A bill introduced in the state Legislature would change how beer festivals operate in Michigan.
Under House Bill 5347, festival goers would no longer need to exchange a token or ticket for a pour of an alcoholic beverage.
Currently, festival operators must charge attendees a token value for beer that is above the cost that the group paid for it in order to comply with Michigan law, which prohibits the sale of alcohol at below cost.
The move would significantly free up resources for groups that sponsor beer festivals.
David Ringler, vice president of the Michigan Brewers Guild and founder of Cedar Springs Brewing Co., said the Guild spends about $10,000 annually to purchase and sort tokens for its series of beer festivals.
“The biggest thing for the Guild itself is the expense,” Ringler said. “As long as we’ve been doing this, we have a good proven record of responsibility.”
The bill would consider beer dispensed at a festival to be a sample just like what any brewery offers in its own taproom for free.

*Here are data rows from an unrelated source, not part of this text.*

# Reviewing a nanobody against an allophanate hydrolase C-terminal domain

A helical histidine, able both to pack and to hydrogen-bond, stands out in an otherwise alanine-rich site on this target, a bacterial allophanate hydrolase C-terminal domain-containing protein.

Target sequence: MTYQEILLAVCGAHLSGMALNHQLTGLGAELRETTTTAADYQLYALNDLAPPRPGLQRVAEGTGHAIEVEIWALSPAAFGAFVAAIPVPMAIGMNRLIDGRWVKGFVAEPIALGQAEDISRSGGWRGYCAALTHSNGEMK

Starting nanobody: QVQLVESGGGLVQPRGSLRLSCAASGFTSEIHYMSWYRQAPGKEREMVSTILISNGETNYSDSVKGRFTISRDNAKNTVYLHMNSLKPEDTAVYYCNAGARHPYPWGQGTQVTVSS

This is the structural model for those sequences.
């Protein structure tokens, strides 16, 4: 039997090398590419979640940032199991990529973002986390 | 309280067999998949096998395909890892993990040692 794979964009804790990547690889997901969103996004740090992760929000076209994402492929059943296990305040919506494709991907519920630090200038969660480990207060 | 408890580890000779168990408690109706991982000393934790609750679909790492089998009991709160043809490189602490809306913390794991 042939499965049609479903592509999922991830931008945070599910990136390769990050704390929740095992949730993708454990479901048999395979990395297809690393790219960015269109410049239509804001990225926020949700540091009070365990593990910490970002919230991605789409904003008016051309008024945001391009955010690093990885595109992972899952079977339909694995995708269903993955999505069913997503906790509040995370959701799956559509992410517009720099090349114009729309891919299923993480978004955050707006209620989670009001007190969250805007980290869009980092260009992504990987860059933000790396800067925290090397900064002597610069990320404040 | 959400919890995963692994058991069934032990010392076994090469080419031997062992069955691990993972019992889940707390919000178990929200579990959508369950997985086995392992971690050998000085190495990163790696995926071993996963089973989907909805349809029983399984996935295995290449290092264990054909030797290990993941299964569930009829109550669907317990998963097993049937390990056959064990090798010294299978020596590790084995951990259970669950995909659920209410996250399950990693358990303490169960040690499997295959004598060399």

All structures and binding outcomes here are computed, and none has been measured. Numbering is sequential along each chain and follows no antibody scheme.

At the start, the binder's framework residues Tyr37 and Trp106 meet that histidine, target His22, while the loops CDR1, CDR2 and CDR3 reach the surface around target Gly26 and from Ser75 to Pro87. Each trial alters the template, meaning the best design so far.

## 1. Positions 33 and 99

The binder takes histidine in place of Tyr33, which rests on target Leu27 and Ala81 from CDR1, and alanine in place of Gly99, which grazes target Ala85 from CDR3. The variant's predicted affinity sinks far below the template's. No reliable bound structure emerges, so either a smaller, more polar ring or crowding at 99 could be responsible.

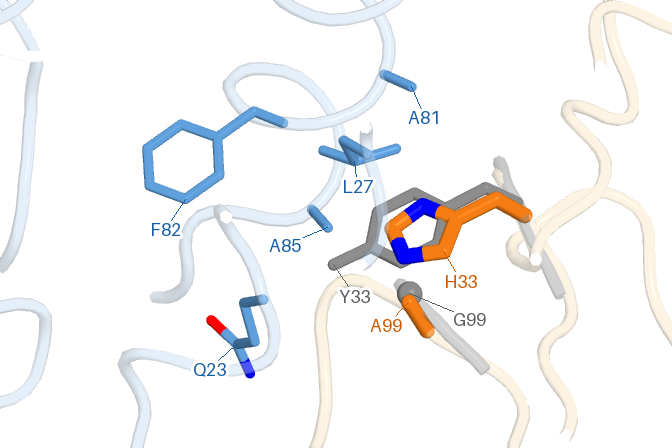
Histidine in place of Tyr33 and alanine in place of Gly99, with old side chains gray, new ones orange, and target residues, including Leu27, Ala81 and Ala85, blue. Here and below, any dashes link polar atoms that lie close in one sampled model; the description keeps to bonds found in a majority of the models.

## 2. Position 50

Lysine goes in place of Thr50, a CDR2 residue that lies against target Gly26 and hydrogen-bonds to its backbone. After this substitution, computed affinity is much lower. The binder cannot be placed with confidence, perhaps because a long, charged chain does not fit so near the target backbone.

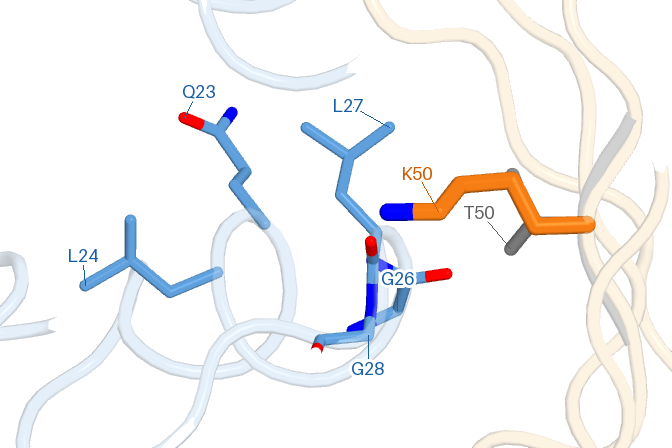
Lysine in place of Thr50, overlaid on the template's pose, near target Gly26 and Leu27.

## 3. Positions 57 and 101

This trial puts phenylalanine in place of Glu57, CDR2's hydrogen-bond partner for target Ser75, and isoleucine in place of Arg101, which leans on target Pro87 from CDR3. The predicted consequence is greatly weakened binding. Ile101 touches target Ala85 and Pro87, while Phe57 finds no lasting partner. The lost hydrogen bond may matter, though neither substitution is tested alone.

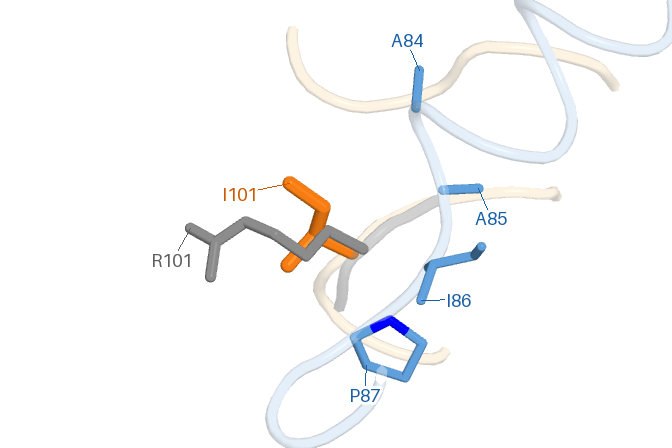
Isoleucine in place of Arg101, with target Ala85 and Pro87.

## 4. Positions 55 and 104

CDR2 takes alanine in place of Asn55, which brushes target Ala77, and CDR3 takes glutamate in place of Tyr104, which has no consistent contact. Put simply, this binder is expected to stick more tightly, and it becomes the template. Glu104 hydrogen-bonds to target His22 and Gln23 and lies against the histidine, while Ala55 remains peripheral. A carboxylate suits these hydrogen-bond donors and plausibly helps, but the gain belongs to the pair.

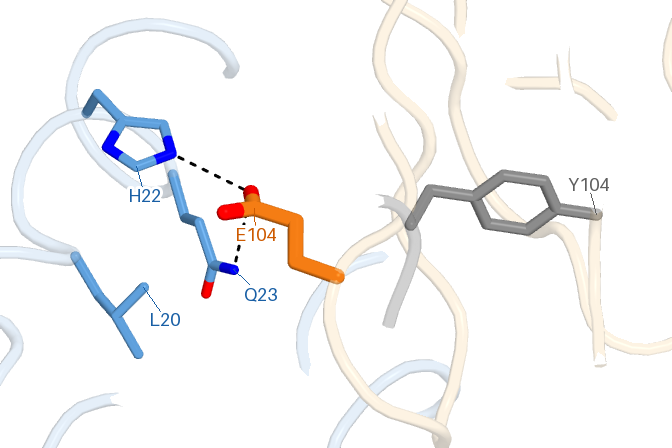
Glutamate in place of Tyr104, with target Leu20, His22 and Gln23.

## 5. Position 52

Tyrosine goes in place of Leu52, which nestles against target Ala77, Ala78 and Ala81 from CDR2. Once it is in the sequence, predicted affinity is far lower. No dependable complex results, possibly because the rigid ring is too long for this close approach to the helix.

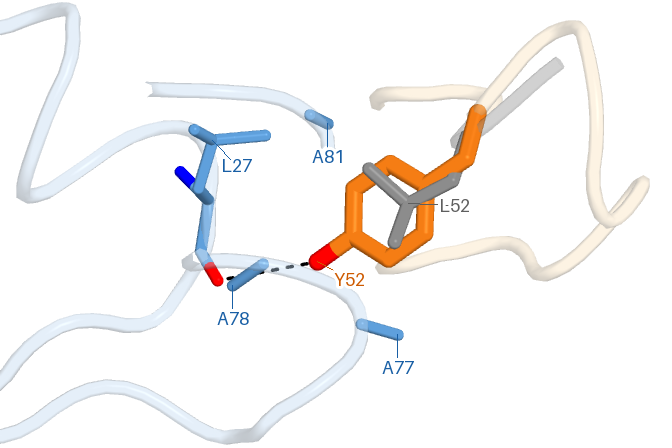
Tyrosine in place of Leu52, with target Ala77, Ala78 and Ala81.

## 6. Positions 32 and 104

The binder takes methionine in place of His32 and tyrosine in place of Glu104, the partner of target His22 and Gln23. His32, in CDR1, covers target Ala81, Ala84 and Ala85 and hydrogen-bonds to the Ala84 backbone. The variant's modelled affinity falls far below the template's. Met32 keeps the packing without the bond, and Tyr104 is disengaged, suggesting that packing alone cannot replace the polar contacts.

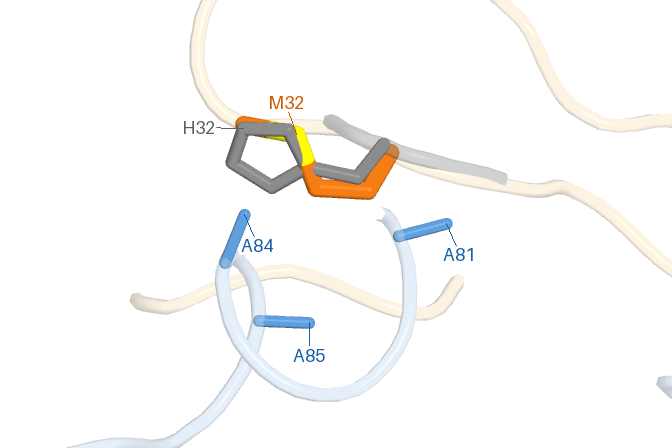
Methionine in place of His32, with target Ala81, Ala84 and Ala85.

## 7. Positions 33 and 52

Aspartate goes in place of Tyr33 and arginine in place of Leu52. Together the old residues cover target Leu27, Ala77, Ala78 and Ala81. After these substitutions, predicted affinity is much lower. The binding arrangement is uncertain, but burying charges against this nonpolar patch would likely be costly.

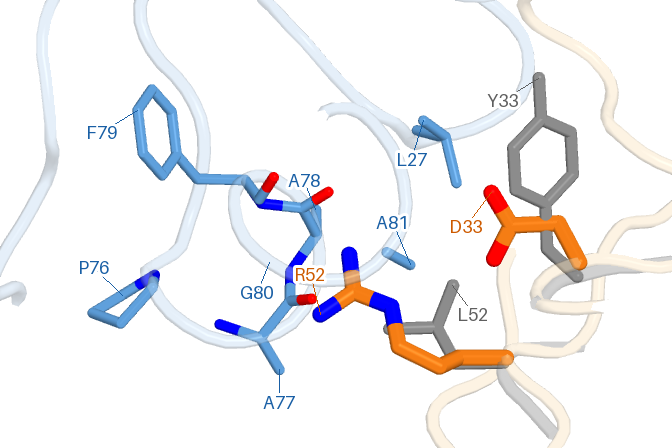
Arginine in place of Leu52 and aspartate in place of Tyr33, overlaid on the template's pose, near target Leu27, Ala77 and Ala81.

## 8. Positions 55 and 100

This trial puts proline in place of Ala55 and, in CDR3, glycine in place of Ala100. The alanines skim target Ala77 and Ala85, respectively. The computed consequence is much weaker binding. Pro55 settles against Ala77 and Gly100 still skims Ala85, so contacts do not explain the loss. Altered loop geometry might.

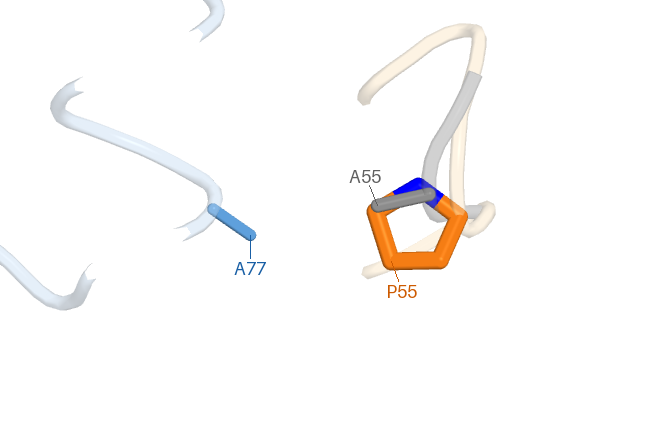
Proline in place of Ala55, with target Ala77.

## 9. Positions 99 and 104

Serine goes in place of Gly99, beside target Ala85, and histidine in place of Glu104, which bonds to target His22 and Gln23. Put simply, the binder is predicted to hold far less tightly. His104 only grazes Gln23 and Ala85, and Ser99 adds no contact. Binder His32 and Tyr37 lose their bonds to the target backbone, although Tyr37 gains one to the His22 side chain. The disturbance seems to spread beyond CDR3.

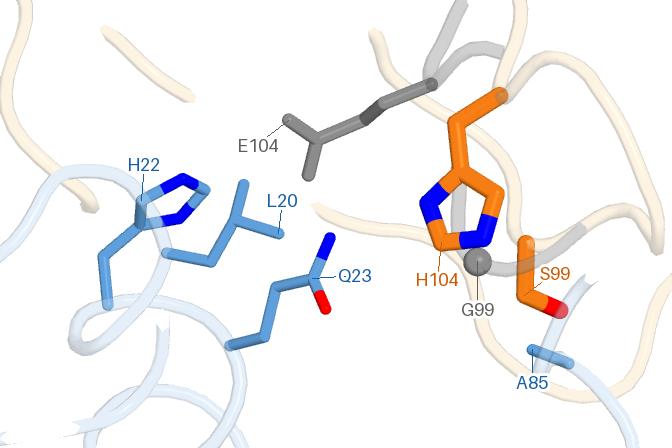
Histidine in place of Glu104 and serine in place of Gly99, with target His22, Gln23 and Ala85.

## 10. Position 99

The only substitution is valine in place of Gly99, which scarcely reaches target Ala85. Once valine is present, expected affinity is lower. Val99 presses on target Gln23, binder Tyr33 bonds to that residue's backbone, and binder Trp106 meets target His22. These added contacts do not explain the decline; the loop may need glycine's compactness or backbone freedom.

Currently, for example, a $55 ticket to the Michigan Brewers Guild’s Winter Beer Fest, which will be held this Saturday at Fifth Third Ballpark in Comstock Park, includes 15 drink tokens, each of which is redeemable for a 3-ounce pour. The Guild also sells additional tokens at a cost of 50 cents apiece.
Ringler said a new issue with the token system arose in recent years when breweries started offering expensive bottle-conditioned beers at the festivals that required the Guild to charge as many as five tokens to comply with the law, which “just takes away the marketing aspect” of pouring beer at the event.
That was true for Comstock Park-based Speciation Artisan Ales LLC, a brewer of specialty wild and spontaneously fermented beers. Co-founder Mitch Ermatinger says existing law and the token system put Speciation at a disadvantage.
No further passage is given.